ARRIVING. And scheming. That’s how the message I received from the Maracaibo Mayor’s office began. Who’s the message referring to? It’s about the Health Director within Gian Carlo Di Martino’s administration, Mayreth Acosta. What did she do? She successfully set up the medical insurance for municipal staff and pocketed a nice commission. I’ve been informed this isn’t her first shady deal; she’s done similar schemes during her time at Hospital Coromoto and other positions. Indeed, I mentioned her past dubious activities alongside then-Health Authority of Zulia, José Miguel Medina, in several of my columns from November 2023. Back then, there was considerable noise regarding her, as she was implicated as one of the leaders, paired with Medina, of the mafia controlling supplies and works in the health sector under central government authority. She’s always been considered a protégé of Fidel Madroñero, and she likely learned many tricks for siphoning off public funds from him. Who did she collude with for the HCM insurance contract for municipal staff? The individual renegotiated the existing contract with Mediplus and secured a juicy commission for herself. Just as I mentioned at the outset: arriving and scheming.
REJECTION. I’ve been informed that the first list of approved and rejected members of Gian Carlo Di Martino’s cabinet has arrived. It appears the list of rejects is longer than that of accepteds. GDM will need to hustle in Caracas to save some names that are part of his closest circle.
DISMISSAL. Finally, the prophecy was fulfilled with the dismissal of Maracaibo’s “bonchón” comptroller, Antonio Bermúdez. In fact, he was busy preparing handover documents for the new comptroller, Yasmín Cristalino de Carruyo, who appears to be the wife of the comptroller for Mara Municipality. Unofficially, it’s said he was ousted for committing acts of corruption and could even face prosecution.

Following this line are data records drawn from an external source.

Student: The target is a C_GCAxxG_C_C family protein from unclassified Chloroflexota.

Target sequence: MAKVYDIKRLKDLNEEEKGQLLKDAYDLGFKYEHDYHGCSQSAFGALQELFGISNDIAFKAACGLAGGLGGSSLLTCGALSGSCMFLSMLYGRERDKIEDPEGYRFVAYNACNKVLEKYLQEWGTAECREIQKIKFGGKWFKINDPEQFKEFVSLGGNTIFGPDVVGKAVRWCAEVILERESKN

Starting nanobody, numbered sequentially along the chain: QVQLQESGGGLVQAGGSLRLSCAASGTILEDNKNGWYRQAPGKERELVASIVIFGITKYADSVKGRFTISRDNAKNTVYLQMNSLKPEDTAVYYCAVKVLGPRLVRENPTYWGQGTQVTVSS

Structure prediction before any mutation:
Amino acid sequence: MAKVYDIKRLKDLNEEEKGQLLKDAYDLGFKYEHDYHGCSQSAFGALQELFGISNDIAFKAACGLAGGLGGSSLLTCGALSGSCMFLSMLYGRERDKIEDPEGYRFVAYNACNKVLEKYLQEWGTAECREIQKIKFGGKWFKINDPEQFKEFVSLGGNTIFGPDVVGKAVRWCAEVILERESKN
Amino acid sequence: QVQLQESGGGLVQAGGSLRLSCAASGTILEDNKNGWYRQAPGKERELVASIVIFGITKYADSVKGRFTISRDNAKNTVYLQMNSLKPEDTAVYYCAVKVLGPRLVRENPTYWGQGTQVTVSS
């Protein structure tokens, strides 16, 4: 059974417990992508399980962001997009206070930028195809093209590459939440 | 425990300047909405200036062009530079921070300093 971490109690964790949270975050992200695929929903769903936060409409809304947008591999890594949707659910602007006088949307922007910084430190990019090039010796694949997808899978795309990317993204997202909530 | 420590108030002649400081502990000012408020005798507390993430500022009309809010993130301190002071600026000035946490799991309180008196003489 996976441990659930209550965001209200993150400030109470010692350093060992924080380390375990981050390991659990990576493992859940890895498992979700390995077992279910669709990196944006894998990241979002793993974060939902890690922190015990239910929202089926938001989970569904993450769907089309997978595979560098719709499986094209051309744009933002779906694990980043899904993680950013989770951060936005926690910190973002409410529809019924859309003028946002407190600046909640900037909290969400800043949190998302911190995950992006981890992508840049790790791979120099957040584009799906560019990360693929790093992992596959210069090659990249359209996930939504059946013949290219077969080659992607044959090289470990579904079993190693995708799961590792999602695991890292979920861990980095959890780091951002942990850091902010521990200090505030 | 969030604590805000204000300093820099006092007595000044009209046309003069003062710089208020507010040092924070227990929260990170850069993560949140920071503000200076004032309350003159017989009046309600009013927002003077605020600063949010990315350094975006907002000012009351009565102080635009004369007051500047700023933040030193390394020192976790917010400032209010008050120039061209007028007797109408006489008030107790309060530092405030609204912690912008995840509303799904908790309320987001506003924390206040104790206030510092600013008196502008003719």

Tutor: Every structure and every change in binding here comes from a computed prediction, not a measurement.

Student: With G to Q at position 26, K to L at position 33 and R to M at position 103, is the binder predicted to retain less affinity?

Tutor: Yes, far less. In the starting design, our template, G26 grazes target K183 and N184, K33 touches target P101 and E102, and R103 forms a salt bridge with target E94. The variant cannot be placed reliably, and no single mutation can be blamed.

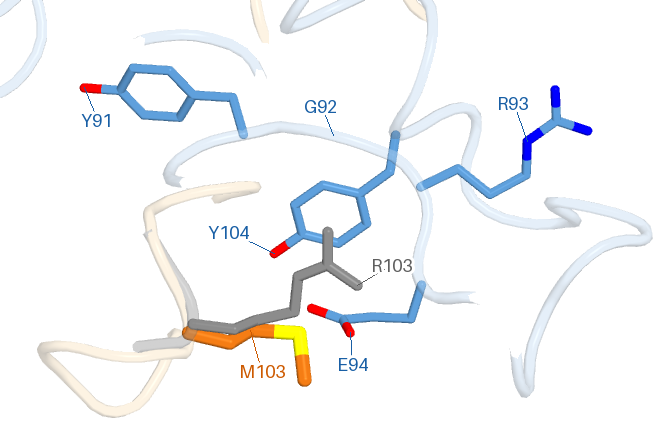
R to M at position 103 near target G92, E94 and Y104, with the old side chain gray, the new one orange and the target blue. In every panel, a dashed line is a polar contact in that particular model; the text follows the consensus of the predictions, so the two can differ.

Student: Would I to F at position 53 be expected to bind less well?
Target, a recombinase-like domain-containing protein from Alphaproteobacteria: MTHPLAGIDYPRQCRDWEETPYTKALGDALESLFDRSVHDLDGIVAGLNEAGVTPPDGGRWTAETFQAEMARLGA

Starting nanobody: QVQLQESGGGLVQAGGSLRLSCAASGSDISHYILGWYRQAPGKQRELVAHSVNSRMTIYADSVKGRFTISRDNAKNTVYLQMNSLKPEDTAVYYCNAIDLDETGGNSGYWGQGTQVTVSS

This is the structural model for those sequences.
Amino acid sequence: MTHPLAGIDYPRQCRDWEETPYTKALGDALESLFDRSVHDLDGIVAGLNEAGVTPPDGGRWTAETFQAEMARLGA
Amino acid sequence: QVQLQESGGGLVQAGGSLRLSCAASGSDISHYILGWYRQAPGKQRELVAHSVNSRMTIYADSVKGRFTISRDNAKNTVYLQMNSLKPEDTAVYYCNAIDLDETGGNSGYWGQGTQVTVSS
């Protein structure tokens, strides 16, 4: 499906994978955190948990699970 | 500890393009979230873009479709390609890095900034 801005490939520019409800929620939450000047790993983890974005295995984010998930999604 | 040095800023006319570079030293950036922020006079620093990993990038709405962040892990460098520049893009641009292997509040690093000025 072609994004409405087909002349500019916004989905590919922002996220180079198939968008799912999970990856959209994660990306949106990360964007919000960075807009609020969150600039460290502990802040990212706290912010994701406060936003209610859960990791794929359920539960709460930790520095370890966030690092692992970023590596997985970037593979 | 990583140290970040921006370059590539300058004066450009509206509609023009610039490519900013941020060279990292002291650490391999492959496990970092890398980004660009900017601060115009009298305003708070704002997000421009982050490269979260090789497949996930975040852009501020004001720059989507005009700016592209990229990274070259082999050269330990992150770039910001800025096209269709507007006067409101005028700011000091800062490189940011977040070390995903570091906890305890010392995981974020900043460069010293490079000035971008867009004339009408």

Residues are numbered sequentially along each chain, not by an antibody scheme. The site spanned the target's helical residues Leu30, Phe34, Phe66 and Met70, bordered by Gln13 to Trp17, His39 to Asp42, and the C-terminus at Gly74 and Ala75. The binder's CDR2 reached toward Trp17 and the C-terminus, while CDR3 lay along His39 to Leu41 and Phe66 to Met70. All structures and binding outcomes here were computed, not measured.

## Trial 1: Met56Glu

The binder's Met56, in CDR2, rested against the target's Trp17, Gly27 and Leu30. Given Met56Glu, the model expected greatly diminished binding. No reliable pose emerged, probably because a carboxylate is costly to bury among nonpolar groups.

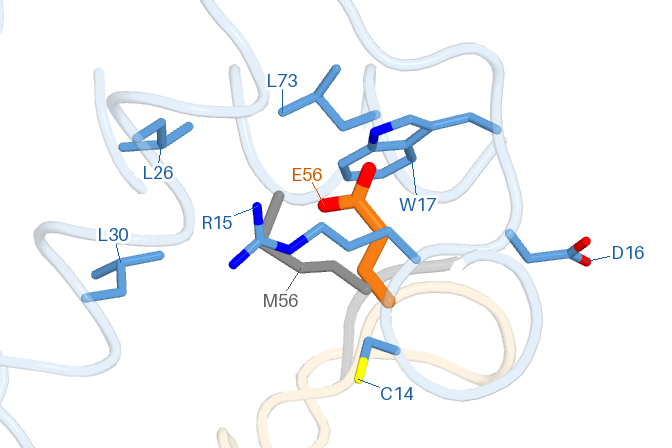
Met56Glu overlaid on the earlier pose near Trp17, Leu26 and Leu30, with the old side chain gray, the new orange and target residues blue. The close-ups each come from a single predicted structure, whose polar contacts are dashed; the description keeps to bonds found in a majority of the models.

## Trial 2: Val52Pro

It’s clear that this matter doesn’t end with his departure, as other actions are expected against him. “Antonito” believed he was invincible and untouchable; now he faces the consequences.
CONTROL. Jessy Gascón, President of the Maracaibo Municipal Council, suffered a setback from Gian Carlo Di Martino. What happened? She was looking to appoint someone she completely trusts as the council’s administrator, but he said no. Ultimately, GDM appointed the administrator himself, which clearly disrupts the plans Gascón had intended. The new administrator’s mission is to control the organization’s budget. This isn’t the first blow to her; she failed to secure a significant position for her husband, Jhon Labarca, either.
MISSING. That describes José Javier Martínez, an Action Democrática councilman in San Francisco municipality, who refuses to attend the Municipal Council headquarters to sign handover documents, as he was the last president from the previous period. Why is he hesitant about the formal handover? Because a parallel payroll consisting of 200 workers was uncovered, who were getting paid without doing any work. The worst part is that the one who benefited most from this parallel payroll now refuses to assist him. Who is that? It’s his party mate, Otto Piñero, who had added more than 120 people to that parallel payroll. The adeco councilman is terrified and is therefore staying hidden.
DISAPPEARING? I’m told the crisis affecting the Nuevo Tiempo party continues deepening. The flight and deactivation of leaders are massive. It’s not only about rejecting Manuel Rosales’ erratic behavior; the losses in the Governorship and Municipalities are impacting them, leading them to seek protection to maintain their jobs.